Everything’s better in the Forest of Arden.
And though the characters in PlayMakers Repertory Company’s current production of “As You Like It” seem loath to enter this mystical forest, the play improves when the action and actors leave the stiff world of the court and open the gates to the woodlands beyond.
In this play, a classic Shakespearean comedy of banished brothers, forlorn lovers and mistaken identity, the plot waits off in the wings as characters engage in complex battles of verbal wit.
It was surprising that early dialogues lacked energy and emotional subtlety.

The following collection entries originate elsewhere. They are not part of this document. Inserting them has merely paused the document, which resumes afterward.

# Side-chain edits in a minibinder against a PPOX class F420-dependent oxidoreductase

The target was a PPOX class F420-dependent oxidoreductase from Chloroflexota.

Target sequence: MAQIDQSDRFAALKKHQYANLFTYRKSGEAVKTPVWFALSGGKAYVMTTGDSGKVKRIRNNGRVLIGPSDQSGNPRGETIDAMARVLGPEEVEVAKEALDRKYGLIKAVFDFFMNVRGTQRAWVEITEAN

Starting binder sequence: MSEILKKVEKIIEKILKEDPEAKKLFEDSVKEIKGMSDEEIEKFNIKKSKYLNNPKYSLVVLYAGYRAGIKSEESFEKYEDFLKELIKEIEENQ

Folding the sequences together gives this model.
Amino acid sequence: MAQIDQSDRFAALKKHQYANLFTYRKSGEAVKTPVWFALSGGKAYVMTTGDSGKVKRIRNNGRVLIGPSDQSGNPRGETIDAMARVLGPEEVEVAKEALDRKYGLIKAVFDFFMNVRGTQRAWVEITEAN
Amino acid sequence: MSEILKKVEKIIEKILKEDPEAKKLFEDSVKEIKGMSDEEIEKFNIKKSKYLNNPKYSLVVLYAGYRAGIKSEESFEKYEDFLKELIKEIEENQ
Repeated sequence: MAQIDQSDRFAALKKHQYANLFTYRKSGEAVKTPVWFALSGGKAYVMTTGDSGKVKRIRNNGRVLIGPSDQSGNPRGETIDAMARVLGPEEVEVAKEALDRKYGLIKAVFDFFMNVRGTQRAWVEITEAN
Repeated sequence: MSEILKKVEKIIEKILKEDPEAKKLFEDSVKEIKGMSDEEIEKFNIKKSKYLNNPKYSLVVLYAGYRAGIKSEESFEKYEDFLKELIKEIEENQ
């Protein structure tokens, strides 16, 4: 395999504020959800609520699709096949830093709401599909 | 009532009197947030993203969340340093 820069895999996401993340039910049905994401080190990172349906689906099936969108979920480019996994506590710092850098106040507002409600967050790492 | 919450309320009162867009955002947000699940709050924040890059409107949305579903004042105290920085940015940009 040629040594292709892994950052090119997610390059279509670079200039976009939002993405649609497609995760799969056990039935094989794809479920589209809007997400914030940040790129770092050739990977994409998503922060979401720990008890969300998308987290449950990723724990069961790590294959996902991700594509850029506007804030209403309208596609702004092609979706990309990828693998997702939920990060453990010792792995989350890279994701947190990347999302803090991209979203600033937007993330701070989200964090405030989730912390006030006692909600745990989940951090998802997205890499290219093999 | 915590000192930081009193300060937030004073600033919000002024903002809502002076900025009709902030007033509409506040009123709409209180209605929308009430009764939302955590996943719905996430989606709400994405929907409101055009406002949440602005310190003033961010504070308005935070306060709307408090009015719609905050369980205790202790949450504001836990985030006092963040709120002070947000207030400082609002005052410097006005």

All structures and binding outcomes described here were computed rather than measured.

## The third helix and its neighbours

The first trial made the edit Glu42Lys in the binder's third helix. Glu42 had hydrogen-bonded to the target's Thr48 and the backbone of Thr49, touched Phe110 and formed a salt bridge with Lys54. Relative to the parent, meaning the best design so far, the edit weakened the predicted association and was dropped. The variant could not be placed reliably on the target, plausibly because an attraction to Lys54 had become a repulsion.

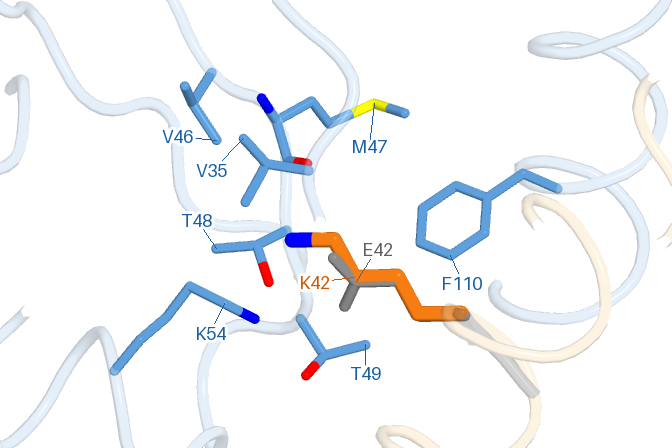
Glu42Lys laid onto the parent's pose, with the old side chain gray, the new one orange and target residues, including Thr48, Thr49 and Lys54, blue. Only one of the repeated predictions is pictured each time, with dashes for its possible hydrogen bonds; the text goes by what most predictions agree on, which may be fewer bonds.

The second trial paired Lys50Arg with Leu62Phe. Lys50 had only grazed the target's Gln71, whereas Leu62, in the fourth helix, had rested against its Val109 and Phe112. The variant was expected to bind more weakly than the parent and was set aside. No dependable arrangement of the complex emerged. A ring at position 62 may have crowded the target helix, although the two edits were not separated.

Marianne Miller’s Rosalind and her sidekick, Alice Whitley’s Celia, were often stale. In the middle of an open stage and armed with only Shakespeare’s language, the women had trouble carrying the scene in an immense space.
The saving grace of the first act’s court scenes came in a realistic stage fight between Derrick Ledbetter’s Orlando and Brett Bolton’s Charles, as booming falls and painful-looking strangling drew much-needed attention in the Paul Green Theatre.
As the play moved from a strained drama to a frivolous comedic flight, characters and spectators alike awakened.
The set’s marble-sheen green floor and receding trees were continuously filled with boisterous performances.
As court fool Touchstone, Jimmy Kieffer exploited his character’s jocular potential.